I pushed her inside, took Dulcie with me and closed the door. Greta had gone pretty far down the line. The room was bare as the law allowed. One closet showed only a few clothes and an empty gin bottle lay on the nightstand beside the bed with a broken glass on the floor.
She looked from me to Dulcie, then back to me again. “What do you want?”
“You, Greta,” I said.
“What for? What the hell do you mean by ... ?” She stopped, took a longer look at me, then added, “Don’t I know you?”
“Mike Hammer.”
Then she knew me. “You bastard,” she hissed.
“Ease off, kid. Don’t blame your brother’s fall on me. He was the one who wanted me to find you.”
Greta took a step back, faltering a little. “Okay, you found me. Now get out of here.” For some reason she avoided looking at my eyes.
“What’s with this bit?” I asked her.
Her head came up hesitantly, her lips tight. “Leave me alone.”
“Harry wants to see you.”
She spun around, staring dully into the dirty glass of the window. “Like this?”
“I don’t think he cares.”
“Tell him for me that I’ll see him when I’m ready.”
“What happened, Greta?”
We exchanged glances in the reflection of the glass. “I didn’t make it, that’s all. I had big ideas and they didn’t work out.”
“So what do I tell Harry?”
“I’m working,” she said. “I make a buck here and there. My time will come.” There was a funny catch in her throat. When I didn’t answer she spun around, her hands going to her hips. The robe came open as she stood there glaring at me and under the nightgown her body was outlined in lush perfection. “Just tell him to stay off my back until I’m ready, you hear me? And quit following me around. I’ll do what I want to do my own way and I don’t need any interference. He didn’t do so good his way either, did he? All right, at least I’m on the outside doing what I can. Now lay off me and get out of here!”

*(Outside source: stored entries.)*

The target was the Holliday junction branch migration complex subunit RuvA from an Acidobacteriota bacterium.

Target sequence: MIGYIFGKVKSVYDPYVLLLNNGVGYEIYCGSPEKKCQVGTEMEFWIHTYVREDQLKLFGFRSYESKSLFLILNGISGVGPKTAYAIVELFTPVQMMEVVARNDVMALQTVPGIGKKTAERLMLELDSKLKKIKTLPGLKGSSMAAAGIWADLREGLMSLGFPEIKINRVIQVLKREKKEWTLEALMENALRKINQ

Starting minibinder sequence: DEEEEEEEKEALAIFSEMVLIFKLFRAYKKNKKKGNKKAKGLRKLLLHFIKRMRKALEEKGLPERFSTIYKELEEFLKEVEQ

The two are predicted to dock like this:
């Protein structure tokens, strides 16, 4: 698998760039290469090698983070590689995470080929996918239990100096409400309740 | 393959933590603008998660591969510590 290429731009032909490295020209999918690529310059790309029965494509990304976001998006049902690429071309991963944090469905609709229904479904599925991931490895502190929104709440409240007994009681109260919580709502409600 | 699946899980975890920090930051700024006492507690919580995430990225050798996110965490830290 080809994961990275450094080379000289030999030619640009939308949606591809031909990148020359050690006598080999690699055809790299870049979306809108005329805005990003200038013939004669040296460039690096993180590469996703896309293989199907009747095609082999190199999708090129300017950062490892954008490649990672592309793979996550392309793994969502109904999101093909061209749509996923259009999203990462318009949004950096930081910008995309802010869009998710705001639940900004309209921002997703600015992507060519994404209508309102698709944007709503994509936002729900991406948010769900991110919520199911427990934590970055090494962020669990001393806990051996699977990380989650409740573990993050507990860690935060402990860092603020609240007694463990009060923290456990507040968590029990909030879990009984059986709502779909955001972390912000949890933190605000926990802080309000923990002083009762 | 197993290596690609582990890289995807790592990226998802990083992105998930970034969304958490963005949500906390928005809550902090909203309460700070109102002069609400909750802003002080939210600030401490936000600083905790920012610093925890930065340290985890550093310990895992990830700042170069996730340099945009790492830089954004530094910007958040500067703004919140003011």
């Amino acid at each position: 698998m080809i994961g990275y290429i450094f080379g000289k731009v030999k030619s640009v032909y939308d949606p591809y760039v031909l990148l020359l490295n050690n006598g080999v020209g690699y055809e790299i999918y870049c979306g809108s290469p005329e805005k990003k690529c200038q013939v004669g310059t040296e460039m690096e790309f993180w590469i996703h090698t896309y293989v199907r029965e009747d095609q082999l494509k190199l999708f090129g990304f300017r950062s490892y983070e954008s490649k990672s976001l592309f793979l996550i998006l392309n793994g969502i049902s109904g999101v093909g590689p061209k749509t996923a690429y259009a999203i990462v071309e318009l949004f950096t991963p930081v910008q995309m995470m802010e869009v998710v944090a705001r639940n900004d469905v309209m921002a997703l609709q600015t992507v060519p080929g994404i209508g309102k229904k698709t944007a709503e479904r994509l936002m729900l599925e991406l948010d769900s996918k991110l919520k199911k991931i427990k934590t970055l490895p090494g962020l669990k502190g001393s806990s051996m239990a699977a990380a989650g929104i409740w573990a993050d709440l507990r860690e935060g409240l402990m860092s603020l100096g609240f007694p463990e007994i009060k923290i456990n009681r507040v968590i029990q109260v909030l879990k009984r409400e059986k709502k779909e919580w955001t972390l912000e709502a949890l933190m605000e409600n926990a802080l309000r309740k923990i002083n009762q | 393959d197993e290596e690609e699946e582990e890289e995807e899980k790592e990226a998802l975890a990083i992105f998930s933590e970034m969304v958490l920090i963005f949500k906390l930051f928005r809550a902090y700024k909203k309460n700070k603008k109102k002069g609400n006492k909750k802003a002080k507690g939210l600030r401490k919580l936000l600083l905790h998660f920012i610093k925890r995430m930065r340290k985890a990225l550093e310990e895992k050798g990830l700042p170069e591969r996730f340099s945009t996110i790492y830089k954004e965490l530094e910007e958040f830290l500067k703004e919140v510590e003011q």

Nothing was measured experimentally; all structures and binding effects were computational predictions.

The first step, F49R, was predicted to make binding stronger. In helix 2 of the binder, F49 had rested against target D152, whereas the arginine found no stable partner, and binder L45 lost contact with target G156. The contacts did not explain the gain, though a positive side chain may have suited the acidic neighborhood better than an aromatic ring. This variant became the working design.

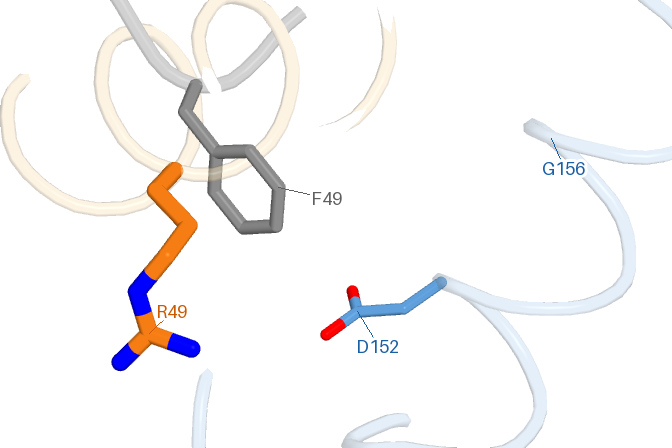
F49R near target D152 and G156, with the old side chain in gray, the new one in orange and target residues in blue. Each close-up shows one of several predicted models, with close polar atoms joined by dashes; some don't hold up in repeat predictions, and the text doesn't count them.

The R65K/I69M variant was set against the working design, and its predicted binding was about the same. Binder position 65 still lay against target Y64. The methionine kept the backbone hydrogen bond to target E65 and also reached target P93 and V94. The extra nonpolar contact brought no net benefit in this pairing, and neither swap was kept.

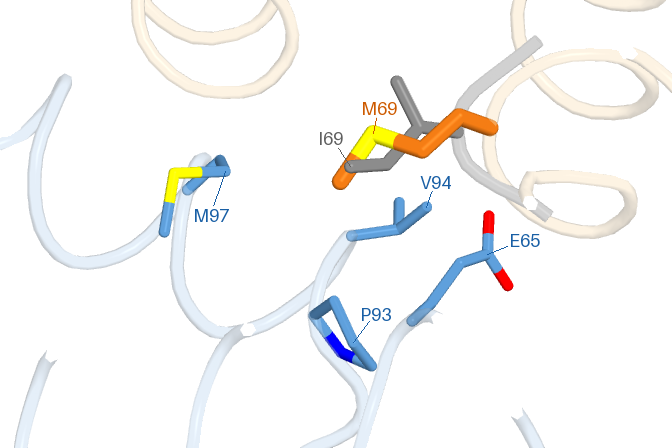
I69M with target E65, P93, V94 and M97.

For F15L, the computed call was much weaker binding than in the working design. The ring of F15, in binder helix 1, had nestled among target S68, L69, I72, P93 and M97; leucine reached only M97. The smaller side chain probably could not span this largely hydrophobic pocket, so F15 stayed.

“Greta... want to talk about Helen Poston?”
There was no physical reaction at all. “She’s dead. She killed herself.”
“Why?”
“How would I know? She’d been brooding over some man. If she was stupid enough to kill herself over one she deserved it.”
“Maybe she didn’t kill herself,” I said.
A small shudder crossed her shoulders and her hands were clenched into fists. “When you’re dead you’re dead. What difference does it make any more?”